Uma visita ao miradouro do Palácio da Cultura e Ciência, o “bolo de noiva” ali mandado construir por Staline como presente da União Soviética ao povo polaco, permite ter uma panorâmica de 360 graus de uma cidade em profunda mutação. De um lado, a cidade velha, toda reconstruída de origem e de acordo com a traça original. Do outro, o bairro de Praga, nas margens do Wisla, antigo bairro operário e atualmente espaço procurado pelos mais jovens, por causa da vida noturna e cultural que por ali floresce. É também neste lado da cidade que foi construído o moderno e impressionante Estádio Nacional, que servirá de palco à abertura do Campeonato da Europa de futebol, a 8 de junho. O resto que a vista alcança dá-nos um panorama de uma floresta de guindastes, de prédios envidraçados que nascem como cogumelos. INTERATIVIDADE Varsóvia é, ainda assim, uma capital de cultura. A aposta em modernas estruturas museológicas faz toda a diferença. Neste capítulo não deve perder-se a oportunidade de visitar o museu da cidade, que, recorrendo às mais modernas tecnologias interativas, permite conhecer a sua história trágica e heróica. Igualmente interativo e absolutamente incontornável é o museu da Casa Chopin, onde se pode ouvir toda a obra do pianista e compositor.
São, no fundo, dois exemplos de como a Polónia encara esta nova e gloriosa fase da sua história.

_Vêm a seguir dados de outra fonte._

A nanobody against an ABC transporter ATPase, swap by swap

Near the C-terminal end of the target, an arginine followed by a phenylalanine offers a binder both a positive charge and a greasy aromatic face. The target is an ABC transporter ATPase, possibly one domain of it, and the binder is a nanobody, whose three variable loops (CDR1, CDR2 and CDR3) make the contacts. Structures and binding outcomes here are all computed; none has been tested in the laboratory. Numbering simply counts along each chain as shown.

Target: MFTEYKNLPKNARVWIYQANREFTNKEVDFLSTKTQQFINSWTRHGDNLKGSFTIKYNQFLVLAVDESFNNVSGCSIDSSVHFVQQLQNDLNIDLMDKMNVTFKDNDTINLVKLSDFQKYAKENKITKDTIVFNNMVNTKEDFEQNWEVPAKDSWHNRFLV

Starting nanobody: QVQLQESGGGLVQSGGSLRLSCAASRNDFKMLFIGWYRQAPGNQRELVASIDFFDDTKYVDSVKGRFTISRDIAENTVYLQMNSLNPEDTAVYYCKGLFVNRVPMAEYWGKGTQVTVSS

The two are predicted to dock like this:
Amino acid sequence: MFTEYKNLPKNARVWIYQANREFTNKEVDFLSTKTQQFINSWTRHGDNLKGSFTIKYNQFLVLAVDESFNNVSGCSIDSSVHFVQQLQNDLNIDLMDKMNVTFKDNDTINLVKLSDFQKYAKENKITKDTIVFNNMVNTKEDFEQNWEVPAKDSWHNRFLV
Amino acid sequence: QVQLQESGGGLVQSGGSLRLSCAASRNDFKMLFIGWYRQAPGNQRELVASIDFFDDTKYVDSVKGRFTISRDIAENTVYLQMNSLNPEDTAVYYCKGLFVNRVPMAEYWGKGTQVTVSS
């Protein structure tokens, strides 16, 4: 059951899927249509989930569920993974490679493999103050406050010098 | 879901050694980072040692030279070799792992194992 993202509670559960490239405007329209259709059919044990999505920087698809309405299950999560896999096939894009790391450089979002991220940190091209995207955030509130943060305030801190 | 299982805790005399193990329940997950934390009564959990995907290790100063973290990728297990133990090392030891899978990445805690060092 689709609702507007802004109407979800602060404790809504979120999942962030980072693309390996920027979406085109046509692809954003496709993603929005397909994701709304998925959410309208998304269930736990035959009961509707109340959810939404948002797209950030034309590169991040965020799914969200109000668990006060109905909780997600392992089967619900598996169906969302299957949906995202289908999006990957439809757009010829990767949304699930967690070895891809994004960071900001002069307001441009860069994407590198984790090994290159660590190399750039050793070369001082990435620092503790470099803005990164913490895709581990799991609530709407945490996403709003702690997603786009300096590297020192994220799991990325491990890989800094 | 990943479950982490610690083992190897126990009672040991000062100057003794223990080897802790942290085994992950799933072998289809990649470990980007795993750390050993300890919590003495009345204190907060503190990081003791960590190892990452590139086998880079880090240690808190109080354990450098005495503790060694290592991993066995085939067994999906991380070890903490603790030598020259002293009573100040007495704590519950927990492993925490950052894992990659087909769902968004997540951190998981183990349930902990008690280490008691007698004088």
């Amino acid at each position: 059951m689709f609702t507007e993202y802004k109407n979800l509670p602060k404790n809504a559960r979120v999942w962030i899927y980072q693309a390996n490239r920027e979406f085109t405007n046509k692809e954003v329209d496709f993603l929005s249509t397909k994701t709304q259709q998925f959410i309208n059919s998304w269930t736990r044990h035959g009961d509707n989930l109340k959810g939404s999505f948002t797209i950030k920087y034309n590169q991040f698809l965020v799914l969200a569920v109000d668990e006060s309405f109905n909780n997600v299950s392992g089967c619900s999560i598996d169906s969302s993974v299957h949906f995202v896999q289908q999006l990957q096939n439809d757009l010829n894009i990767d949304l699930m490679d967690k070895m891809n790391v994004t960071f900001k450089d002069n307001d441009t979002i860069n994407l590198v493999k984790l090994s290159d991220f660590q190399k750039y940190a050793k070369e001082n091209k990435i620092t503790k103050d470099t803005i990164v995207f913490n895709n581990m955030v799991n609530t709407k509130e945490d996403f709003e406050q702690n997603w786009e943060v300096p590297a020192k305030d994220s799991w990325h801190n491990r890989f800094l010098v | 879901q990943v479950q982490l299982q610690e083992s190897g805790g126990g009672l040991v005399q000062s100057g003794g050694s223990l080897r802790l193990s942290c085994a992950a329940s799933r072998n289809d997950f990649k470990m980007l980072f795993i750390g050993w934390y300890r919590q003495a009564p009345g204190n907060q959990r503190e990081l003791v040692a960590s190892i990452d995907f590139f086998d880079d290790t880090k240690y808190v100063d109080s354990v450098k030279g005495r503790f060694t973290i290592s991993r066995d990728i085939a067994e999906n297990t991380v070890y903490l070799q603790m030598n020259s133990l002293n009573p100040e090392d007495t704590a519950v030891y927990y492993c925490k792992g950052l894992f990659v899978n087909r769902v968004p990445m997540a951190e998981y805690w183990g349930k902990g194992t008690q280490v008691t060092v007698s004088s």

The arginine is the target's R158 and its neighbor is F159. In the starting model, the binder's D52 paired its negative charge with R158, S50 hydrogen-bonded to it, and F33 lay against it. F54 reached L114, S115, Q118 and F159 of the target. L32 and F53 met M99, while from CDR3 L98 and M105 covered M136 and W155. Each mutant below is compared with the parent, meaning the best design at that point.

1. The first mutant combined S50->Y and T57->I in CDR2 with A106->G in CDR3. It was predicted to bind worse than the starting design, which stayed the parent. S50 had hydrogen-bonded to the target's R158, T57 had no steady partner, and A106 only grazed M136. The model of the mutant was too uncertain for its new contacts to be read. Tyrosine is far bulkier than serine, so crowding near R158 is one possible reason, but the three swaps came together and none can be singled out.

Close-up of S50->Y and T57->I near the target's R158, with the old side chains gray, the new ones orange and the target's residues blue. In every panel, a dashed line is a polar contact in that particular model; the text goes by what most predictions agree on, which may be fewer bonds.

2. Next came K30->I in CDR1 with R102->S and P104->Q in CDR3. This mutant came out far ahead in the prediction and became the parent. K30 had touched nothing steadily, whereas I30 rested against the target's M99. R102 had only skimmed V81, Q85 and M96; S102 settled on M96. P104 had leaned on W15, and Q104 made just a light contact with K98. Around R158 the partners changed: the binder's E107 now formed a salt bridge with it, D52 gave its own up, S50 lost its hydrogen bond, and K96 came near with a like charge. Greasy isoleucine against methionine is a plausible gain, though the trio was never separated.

O seu passado trágico e traumático é assumido como exemplo de resistência e feitos heroicos. E é a esse mesmo passado que os polacos vão buscar inspiração para o futuro, aproveitando a entrada na União Europeia como forma de recuperar o tempo perdido e encarar o futuro com otimismo e confiança. O que, para um português mergulhado na crise e na austeridade, pode ser um verdadeiro bálsamo.